• _WHAT YOU ARE ASKED TO DO_
Look below for the line with "Binder L36 and V40" and the line with "S26L, with no". Copy exactly those two lines and every line between, but not the pictures.

• _DATA FOR ANALYSIS_
══════════

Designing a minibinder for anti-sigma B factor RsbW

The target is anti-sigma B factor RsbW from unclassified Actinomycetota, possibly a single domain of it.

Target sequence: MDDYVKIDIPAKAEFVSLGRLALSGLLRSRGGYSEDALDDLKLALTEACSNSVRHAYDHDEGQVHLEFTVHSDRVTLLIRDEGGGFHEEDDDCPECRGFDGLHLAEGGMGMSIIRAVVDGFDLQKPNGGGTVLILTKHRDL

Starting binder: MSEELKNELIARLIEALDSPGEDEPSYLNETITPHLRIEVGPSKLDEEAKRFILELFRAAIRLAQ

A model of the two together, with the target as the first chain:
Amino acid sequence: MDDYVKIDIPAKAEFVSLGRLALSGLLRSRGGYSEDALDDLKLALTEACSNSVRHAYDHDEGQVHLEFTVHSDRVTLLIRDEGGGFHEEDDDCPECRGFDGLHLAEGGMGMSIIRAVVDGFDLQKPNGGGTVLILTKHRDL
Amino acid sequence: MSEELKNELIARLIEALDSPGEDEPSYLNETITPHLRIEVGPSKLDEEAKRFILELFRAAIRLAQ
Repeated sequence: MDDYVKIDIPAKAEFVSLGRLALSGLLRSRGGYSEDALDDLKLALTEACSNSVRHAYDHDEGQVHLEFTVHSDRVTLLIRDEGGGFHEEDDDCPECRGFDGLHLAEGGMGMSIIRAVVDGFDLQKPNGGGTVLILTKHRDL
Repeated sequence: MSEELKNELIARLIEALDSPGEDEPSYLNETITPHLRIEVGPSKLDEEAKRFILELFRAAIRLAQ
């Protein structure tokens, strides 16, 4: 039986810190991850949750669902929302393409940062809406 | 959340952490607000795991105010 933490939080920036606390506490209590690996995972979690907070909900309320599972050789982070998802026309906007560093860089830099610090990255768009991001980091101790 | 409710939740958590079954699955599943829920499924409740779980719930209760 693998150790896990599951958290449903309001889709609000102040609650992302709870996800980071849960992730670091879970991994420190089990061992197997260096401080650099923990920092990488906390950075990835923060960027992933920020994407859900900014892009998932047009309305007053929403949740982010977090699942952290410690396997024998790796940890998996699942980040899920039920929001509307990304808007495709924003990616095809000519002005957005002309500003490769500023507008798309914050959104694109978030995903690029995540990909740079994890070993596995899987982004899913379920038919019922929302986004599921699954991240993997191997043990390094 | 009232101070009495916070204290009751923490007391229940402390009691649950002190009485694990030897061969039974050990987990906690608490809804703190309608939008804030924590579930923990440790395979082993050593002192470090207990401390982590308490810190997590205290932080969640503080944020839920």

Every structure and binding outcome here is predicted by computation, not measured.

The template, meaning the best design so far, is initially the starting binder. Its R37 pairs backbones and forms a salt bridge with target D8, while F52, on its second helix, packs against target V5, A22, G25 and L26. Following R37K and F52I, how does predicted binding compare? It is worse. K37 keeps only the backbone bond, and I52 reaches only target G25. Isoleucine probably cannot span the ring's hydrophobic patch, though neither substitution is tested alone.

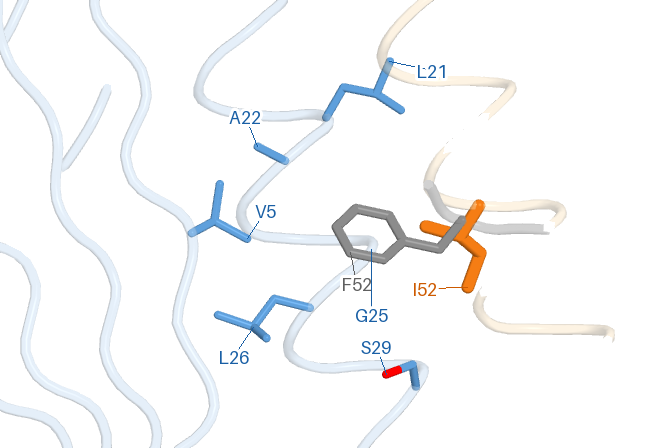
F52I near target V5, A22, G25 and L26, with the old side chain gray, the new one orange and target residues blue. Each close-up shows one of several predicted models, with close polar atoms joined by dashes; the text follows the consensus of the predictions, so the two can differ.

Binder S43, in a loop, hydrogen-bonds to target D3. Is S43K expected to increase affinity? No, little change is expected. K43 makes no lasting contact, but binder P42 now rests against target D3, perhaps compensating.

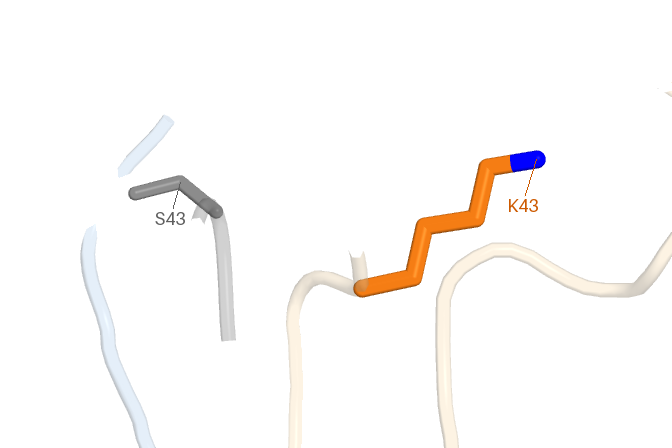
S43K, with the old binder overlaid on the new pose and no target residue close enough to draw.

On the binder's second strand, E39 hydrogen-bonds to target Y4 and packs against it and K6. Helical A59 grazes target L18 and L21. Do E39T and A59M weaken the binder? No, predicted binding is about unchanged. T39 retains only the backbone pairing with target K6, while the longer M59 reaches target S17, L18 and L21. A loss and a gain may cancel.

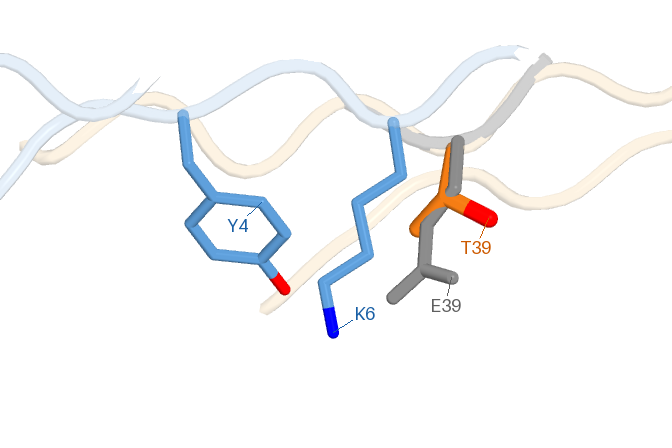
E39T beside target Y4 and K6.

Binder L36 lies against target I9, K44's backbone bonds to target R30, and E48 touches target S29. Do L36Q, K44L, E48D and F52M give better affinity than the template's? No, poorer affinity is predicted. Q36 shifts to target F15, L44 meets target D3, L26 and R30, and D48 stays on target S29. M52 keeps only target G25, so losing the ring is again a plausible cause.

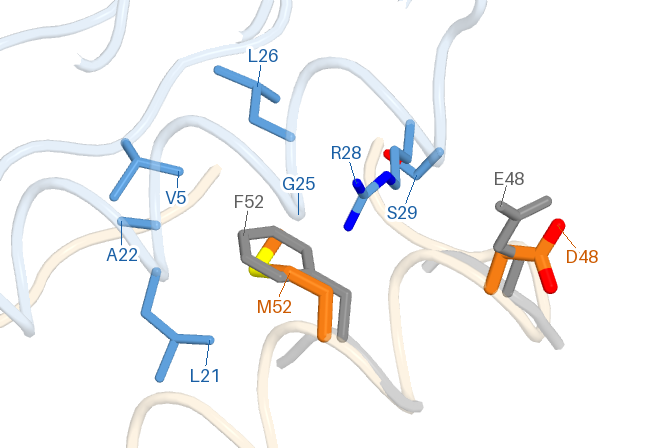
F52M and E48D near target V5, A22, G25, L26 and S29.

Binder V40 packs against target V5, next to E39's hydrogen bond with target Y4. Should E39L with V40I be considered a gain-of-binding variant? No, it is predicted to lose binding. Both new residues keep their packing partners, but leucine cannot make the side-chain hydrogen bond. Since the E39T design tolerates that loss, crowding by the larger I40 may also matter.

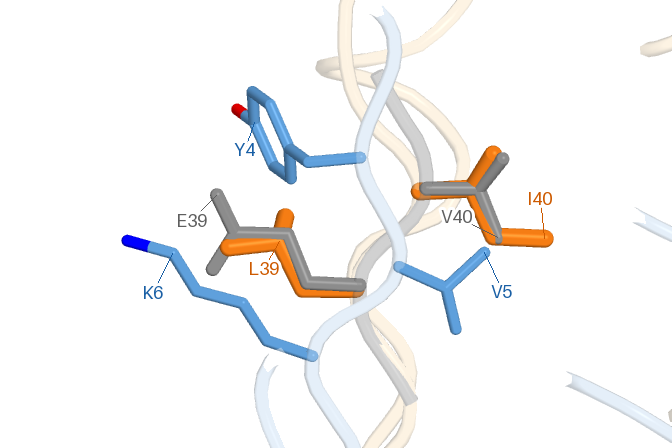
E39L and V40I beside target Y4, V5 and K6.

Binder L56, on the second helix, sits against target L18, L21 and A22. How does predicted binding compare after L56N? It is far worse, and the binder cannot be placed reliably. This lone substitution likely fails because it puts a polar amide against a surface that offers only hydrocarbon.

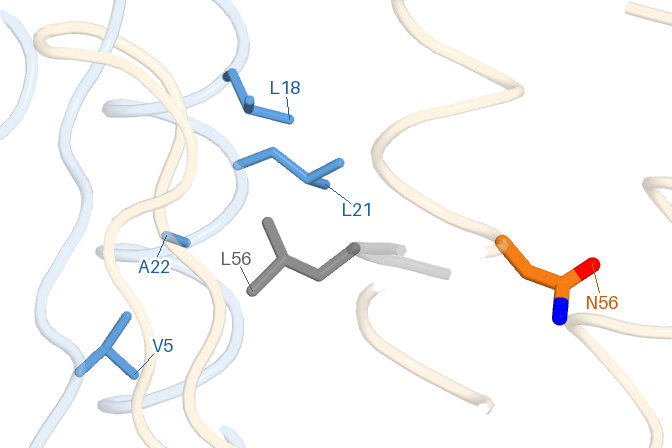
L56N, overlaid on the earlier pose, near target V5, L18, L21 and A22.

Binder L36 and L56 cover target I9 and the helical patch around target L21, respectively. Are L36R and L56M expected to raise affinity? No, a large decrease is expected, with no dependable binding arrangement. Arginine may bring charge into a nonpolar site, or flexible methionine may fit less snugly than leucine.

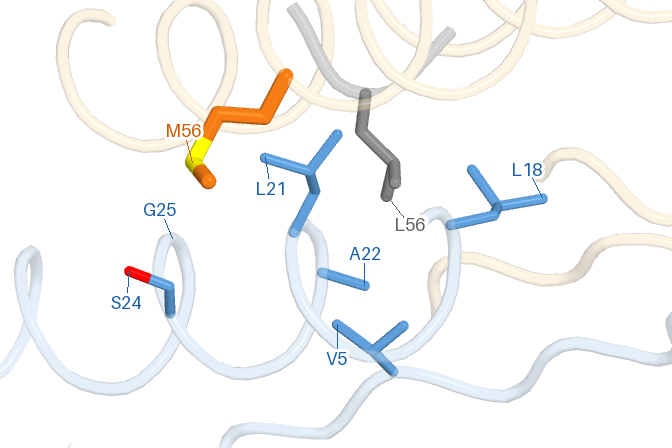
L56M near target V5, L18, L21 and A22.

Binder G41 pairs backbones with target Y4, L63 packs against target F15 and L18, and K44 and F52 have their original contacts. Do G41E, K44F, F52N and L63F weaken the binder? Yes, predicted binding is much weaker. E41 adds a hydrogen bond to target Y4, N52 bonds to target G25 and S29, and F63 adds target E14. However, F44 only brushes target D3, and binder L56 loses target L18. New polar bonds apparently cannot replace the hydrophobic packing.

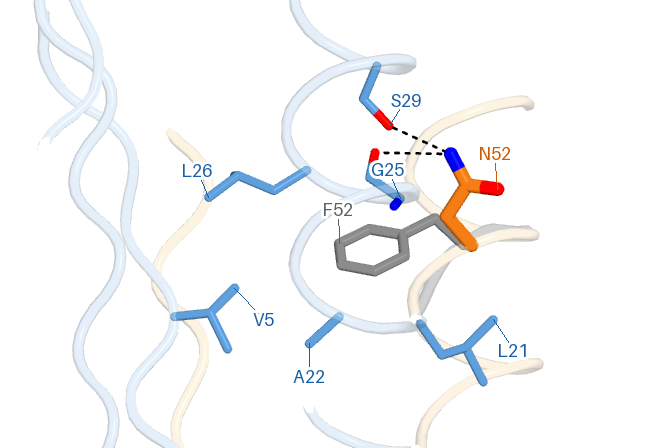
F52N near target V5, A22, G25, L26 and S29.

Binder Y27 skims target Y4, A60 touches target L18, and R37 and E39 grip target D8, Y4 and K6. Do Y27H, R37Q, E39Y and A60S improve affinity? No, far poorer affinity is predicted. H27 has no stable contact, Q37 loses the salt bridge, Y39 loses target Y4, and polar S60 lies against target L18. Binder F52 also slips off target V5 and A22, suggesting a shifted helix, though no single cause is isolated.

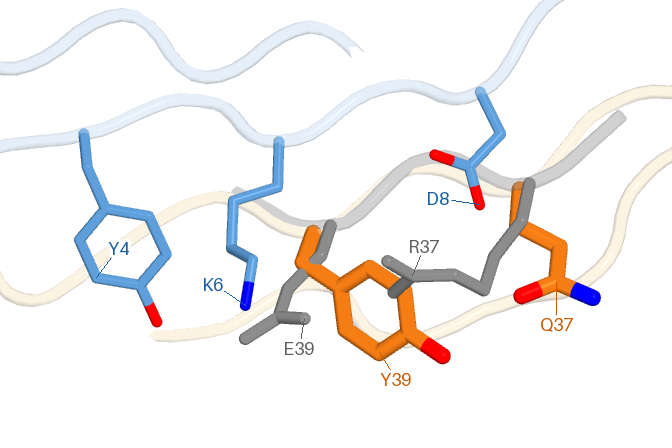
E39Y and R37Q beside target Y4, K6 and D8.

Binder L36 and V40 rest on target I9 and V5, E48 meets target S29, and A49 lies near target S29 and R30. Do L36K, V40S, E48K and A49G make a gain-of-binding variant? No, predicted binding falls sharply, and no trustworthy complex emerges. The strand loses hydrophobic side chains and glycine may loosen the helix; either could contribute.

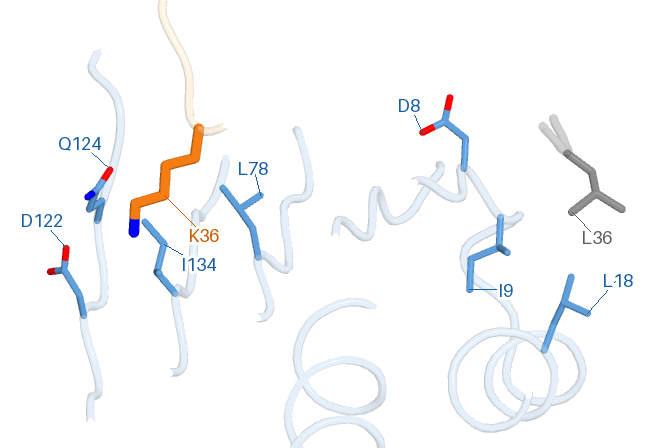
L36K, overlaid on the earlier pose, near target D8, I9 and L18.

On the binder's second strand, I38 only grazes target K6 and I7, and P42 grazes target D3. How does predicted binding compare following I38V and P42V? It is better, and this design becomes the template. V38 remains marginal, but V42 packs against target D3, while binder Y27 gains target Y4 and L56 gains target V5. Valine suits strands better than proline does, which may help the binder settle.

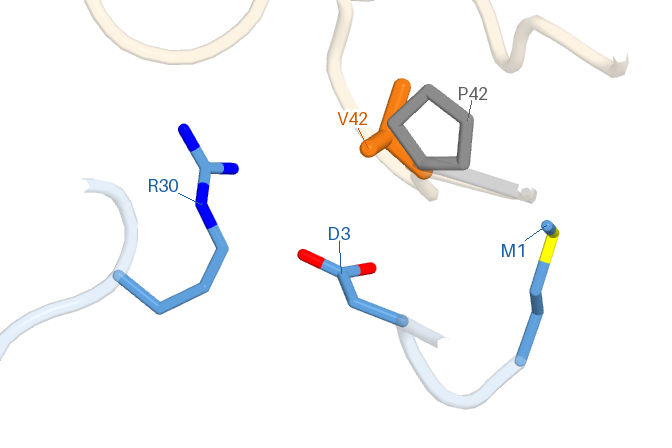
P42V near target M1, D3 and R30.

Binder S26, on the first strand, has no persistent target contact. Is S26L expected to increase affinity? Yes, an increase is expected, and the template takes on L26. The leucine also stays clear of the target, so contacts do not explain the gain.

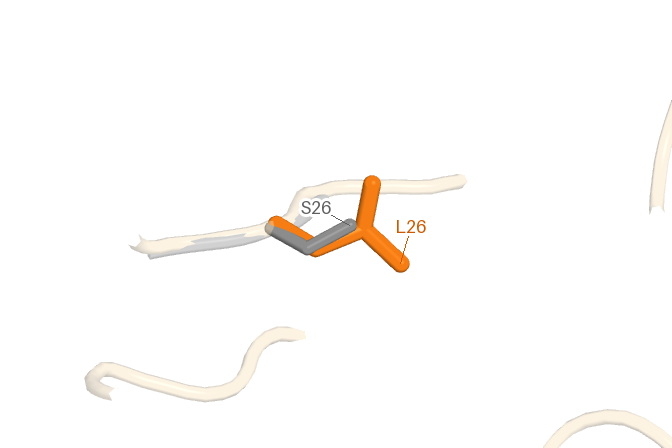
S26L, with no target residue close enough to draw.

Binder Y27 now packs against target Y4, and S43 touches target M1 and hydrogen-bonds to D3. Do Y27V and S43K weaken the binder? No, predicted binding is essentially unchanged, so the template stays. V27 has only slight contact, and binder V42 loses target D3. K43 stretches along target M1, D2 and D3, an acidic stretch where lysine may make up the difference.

══════════

• _OUTPUT_
Binder L36 and V40 rest on target I9 and V5, E48 meets target S29, and A49 lies near target S29 and R30. Do L36K, V40S, E48K and A49G make a gain-of-binding variant? No, predicted binding falls sharply, and no trustworthy complex emerges. The strand loses hydrophobic side chains and glycine may loosen the helix; either could contribute.

L36K, overlaid on the earlier pose, near target D8, I9 and L18.

On the binder's second strand, I38 only grazes target K6 and I7, and P42 grazes target D3. How does predicted binding compare following I38V and P42V? It is better, and this design becomes the template. V38 remains marginal, but V42 packs against target D3, while binder Y27 gains target Y4 and L56 gains target V5. Valine suits strands better than proline does, which may help the binder settle.

P42V near target M1, D3 and R30.

Binder S26, on the first strand, has no persistent target contact. Is S26L expected to increase affinity? Yes, an increase is expected, and the template takes on L26. The leucine also stays clear of the target, so contacts do not explain the gain.

S26L, with no target residue close enough to draw.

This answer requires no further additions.